WHAT YOU ARE ASKED TO DO ->
Go through the records, and copy each line in which the string "with" is present.

====== SOURCE DATA

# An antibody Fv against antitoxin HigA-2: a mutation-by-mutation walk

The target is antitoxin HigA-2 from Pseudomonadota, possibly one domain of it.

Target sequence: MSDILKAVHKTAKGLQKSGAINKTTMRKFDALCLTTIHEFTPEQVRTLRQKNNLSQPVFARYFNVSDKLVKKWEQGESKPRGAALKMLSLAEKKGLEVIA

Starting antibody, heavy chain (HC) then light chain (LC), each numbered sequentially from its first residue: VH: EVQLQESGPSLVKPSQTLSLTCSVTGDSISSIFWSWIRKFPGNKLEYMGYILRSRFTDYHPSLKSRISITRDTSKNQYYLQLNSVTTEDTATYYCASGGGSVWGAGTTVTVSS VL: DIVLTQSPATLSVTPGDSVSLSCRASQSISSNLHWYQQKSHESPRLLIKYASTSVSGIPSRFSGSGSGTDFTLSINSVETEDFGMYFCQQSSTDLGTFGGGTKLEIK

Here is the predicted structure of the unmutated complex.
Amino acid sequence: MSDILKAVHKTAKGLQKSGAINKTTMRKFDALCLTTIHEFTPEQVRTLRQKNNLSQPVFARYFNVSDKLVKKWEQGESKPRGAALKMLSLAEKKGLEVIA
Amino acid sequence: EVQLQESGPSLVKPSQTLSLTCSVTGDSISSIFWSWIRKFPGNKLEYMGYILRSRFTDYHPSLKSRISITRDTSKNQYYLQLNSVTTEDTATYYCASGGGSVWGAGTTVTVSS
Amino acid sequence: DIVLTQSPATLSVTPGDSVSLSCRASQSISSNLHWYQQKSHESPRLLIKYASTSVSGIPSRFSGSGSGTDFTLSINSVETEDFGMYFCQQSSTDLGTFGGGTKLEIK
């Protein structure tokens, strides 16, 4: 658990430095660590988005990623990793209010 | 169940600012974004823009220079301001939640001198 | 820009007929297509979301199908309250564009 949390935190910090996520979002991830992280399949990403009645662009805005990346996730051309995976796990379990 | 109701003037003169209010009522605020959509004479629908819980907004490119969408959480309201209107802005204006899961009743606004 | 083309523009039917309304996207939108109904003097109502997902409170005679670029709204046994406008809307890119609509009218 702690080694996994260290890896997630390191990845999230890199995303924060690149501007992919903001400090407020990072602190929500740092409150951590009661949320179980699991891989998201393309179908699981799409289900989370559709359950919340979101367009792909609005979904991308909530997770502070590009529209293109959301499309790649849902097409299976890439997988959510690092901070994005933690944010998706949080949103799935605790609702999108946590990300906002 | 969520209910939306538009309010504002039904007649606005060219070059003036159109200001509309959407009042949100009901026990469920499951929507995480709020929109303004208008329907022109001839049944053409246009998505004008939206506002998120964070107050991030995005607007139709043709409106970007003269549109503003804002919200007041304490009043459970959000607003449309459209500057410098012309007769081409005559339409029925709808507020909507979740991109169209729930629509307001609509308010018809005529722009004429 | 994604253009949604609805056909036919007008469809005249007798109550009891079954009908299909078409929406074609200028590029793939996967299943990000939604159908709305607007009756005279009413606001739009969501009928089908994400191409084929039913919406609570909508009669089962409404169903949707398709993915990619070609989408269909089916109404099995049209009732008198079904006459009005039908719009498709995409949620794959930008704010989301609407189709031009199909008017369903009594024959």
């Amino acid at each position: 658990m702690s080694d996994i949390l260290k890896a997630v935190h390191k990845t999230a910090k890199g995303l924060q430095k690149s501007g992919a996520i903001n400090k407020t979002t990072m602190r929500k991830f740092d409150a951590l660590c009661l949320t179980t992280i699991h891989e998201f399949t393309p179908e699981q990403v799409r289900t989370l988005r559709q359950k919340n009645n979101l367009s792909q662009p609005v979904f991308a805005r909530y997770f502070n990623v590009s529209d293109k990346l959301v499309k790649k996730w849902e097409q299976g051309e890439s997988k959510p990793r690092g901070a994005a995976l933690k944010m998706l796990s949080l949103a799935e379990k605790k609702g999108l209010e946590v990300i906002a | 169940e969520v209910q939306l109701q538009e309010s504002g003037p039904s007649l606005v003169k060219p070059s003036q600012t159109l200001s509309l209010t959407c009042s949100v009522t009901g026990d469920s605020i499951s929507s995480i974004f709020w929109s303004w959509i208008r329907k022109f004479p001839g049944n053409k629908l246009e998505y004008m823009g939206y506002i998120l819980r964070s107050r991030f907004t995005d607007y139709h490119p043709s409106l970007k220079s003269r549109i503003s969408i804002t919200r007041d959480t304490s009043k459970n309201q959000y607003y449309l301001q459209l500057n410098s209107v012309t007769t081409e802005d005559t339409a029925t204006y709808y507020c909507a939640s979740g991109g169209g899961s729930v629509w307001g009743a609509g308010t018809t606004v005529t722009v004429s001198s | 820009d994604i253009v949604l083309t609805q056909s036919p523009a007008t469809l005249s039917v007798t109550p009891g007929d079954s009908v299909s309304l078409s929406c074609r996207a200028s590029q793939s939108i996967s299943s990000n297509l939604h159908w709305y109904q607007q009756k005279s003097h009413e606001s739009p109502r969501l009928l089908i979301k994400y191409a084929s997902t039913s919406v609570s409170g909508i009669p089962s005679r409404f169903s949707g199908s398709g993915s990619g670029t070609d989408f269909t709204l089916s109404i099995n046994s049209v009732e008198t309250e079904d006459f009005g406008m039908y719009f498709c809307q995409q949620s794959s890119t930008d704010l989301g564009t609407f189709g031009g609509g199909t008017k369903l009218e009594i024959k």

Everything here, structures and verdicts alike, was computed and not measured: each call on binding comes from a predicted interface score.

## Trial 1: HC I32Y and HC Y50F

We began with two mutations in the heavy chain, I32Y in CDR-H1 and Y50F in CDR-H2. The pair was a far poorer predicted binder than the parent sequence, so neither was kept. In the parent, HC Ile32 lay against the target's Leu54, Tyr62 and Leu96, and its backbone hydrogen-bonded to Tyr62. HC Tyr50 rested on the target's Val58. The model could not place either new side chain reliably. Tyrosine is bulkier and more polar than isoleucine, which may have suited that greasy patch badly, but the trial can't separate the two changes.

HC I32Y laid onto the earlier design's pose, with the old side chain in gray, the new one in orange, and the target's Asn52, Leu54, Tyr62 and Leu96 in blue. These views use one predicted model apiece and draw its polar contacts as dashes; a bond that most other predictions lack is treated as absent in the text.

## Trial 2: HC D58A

============

OUTPUT BELOW ->
We began with two mutations in the heavy chain, I32Y in CDR-H1 and Y50F in CDR-H2. The pair was a far poorer predicted binder than the parent sequence, so neither was kept. In the parent, HC Ile32 lay against the target's Leu54, Tyr62 and Leu96, and its backbone hydrogen-bonded to Tyr62. HC Tyr50 rested on the target's Val58. The model could not place either new side chain reliably. Tyrosine is bulkier and more polar than isoleucine, which may have suited that greasy patch badly, but the trial can't separate the two changes.
HC I32Y laid onto the earlier design's pose, with the old side chain in gray, the new one in orange, and the target's Asn52, Leu54, Tyr62 and Leu96 in blue. These views use one predicted model apiece and draw its polar contacts as dashes; a bond that most other predictions lack is treated as absent in the text.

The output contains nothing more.